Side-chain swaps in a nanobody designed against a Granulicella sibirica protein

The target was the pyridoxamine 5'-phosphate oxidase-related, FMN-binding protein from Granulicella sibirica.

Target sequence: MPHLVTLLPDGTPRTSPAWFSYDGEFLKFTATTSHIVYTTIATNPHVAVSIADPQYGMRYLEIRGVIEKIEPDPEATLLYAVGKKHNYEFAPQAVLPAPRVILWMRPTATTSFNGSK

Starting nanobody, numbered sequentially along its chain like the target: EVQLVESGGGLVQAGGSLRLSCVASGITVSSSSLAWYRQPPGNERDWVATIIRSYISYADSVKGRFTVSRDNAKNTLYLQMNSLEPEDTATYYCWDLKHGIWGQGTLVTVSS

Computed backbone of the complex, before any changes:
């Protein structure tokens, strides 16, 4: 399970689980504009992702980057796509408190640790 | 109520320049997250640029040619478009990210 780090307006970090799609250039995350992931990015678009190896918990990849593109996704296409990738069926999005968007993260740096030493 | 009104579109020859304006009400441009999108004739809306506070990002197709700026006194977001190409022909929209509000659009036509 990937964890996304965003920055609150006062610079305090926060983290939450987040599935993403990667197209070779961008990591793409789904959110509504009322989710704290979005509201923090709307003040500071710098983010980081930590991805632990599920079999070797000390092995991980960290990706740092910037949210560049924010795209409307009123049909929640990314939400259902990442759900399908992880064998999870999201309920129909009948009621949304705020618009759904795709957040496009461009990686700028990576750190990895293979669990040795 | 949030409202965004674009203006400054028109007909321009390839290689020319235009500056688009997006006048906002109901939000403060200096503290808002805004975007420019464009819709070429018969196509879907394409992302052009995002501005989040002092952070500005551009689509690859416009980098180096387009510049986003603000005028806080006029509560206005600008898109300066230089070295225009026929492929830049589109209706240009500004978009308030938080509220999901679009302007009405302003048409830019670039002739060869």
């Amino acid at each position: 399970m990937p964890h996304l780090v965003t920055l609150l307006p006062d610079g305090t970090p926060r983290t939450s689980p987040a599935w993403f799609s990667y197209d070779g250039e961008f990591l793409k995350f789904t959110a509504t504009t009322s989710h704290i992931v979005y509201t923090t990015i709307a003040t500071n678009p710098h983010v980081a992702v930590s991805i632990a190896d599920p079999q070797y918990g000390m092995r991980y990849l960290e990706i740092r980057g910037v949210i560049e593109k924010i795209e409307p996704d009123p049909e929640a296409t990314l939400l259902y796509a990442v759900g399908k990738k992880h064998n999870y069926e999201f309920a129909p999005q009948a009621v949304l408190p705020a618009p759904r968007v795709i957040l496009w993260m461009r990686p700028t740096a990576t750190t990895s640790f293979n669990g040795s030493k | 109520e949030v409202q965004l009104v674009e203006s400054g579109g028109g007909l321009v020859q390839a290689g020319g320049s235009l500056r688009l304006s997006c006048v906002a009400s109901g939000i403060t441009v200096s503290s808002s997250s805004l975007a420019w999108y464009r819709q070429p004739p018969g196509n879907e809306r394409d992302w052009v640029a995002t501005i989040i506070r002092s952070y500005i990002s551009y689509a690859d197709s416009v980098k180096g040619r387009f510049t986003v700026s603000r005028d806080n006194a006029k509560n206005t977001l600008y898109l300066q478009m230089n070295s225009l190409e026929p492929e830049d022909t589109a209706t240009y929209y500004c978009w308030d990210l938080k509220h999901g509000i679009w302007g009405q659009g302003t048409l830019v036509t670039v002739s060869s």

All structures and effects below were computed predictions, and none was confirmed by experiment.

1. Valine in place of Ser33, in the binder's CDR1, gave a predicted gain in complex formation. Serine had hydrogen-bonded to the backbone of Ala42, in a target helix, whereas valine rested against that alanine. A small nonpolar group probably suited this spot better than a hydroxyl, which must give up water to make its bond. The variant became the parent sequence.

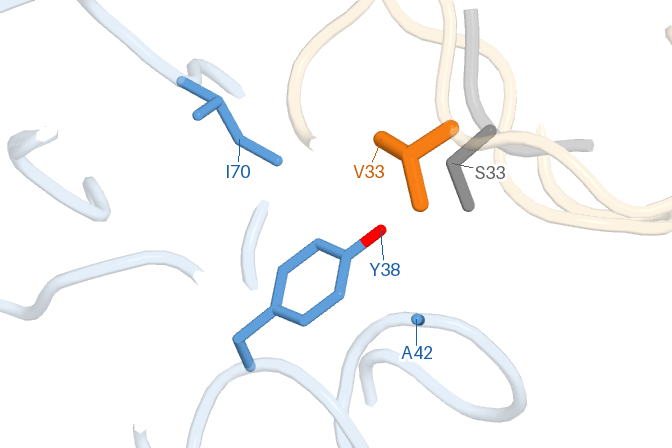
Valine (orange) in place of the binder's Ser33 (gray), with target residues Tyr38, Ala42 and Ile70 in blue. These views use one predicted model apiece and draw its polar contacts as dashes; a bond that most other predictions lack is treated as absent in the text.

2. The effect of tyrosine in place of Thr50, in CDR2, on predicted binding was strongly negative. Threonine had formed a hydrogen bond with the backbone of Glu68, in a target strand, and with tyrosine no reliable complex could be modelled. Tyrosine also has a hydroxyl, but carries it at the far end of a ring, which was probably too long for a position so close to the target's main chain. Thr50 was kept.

Task statement >> Please output all the records above exactly, leaving out every picture.

Output for this exercise >>
Side-chain swaps in a nanobody designed against a Granulicella sibirica protein

The target was the pyridoxamine 5'-phosphate oxidase-related, FMN-binding protein from Granulicella sibirica.

Target sequence: MPHLVTLLPDGTPRTSPAWFSYDGEFLKFTATTSHIVYTTIATNPHVAVSIADPQYGMRYLEIRGVIEKIEPDPEATLLYAVGKKHNYEFAPQAVLPAPRVILWMRPTATTSFNGSK

Starting nanobody, numbered sequentially along its chain like the target: EVQLVESGGGLVQAGGSLRLSCVASGITVSSSSLAWYRQPPGNERDWVATIIRSYISYADSVKGRFTVSRDNAKNTLYLQMNSLEPEDTATYYCWDLKHGIWGQGTLVTVSS

Computed backbone of the complex, before any changes:
């Protein structure tokens, strides 16, 4: 399970689980504009992702980057796509408190640790 | 109520320049997250640029040619478009990210 780090307006970090799609250039995350992931990015678009190896918990990849593109996704296409990738069926999005968007993260740096030493 | 009104579109020859304006009400441009999108004739809306506070990002197709700026006194977001190409022909929209509000659009036509 990937964890996304965003920055609150006062610079305090926060983290939450987040599935993403990667197209070779961008990591793409789904959110509504009322989710704290979005509201923090709307003040500071710098983010980081930590991805632990599920079999070797000390092995991980960290990706740092910037949210560049924010795209409307009123049909929640990314939400259902990442759900399908992880064998999870999201309920129909009948009621949304705020618009759904795709957040496009461009990686700028990576750190990895293979669990040795 | 949030409202965004674009203006400054028109007909321009390839290689020319235009500056688009997006006048906002109901939000403060200096503290808002805004975007420019464009819709070429018969196509879907394409992302052009995002501005989040002092952070500005551009689509690859416009980098180096387009510049986003603000005028806080006029509560206005600008898109300066230089070295225009026929492929830049589109209706240009500004978009308030938080509220999901679009302007009405302003048409830019670039002739060869």
């Amino acid at each position: 399970m990937p964890h996304l780090v965003t920055l609150l307006p006062d610079g305090t970090p926060r983290t939450s689980p987040a599935w993403f799609s990667y197209d070779g250039e961008f990591l793409k995350f789904t959110a509504t504009t009322s989710h704290i992931v979005y509201t923090t990015i709307a003040t500071n678009p710098h983010v980081a992702v930590s991805i632990a190896d599920p079999q070797y918990g000390m092995r991980y990849l960290e990706i740092r980057g910037v949210i560049e593109k924010i795209e409307p996704d009123p049909e929640a296409t990314l939400l259902y796509a990442v759900g399908k990738k992880h064998n999870y069926e999201f309920a129909p999005q009948a009621v949304l408190p705020a618009p759904r968007v795709i957040l496009w993260m461009r990686p700028t740096a990576t750190t990895s640790f293979n669990g040795s030493k | 109520e949030v409202q965004l009104v674009e203006s400054g579109g028109g007909l321009v020859q390839a290689g020319g320049s235009l500056r688009l304006s997006c006048v906002a009400s109901g939000i403060t441009v200096s503290s808002s997250s805004l975007a420019w999108y464009r819709q070429p004739p018969g196509n879907e809306r394409d992302w052009v640029a995002t501005i989040i506070r002092s952070y500005i990002s551009y689509a690859d197709s416009v980098k180096g040619r387009f510049t986003v700026s603000r005028d806080n006194a006029k509560n206005t977001l600008y898109l300066q478009m230089n070295s225009l190409e026929p492929e830049d022909t589109a209706t240009y929209y500004c978009w308030d990210l938080k509220h999901g509000i679009w302007g009405q659009g302003t048409l830019v036509t670039v002739s060869s």

All structures and effects below were computed predictions, and none was confirmed by experiment.

1. Valine in place of Ser33, in the binder's CDR1, gave a predicted gain in complex formation. Serine had hydrogen-bonded to the backbone of Ala42, in a target helix, whereas valine rested against that alanine. A small nonpolar group probably suited this spot better than a hydroxyl, which must give up water to make its bond. The variant became the parent sequence.

Valine (orange) in place of the binder's Ser33 (gray), with target residues Tyr38, Ala42 and Ile70 in blue. These views use one predicted model apiece and draw its polar contacts as dashes; a bond that most other predictions lack is treated as absent in the text.

2. The effect of tyrosine in place of Thr50, in CDR2, on predicted binding was strongly negative. Threonine had formed a hydrogen bond with the backbone of Glu68, in a target strand, and with tyrosine no reliable complex could be modelled. Tyrosine also has a hydroxyl, but carries it at the far end of a ring, which was probably too long for a position so close to the target's main chain. Thr50 was kept.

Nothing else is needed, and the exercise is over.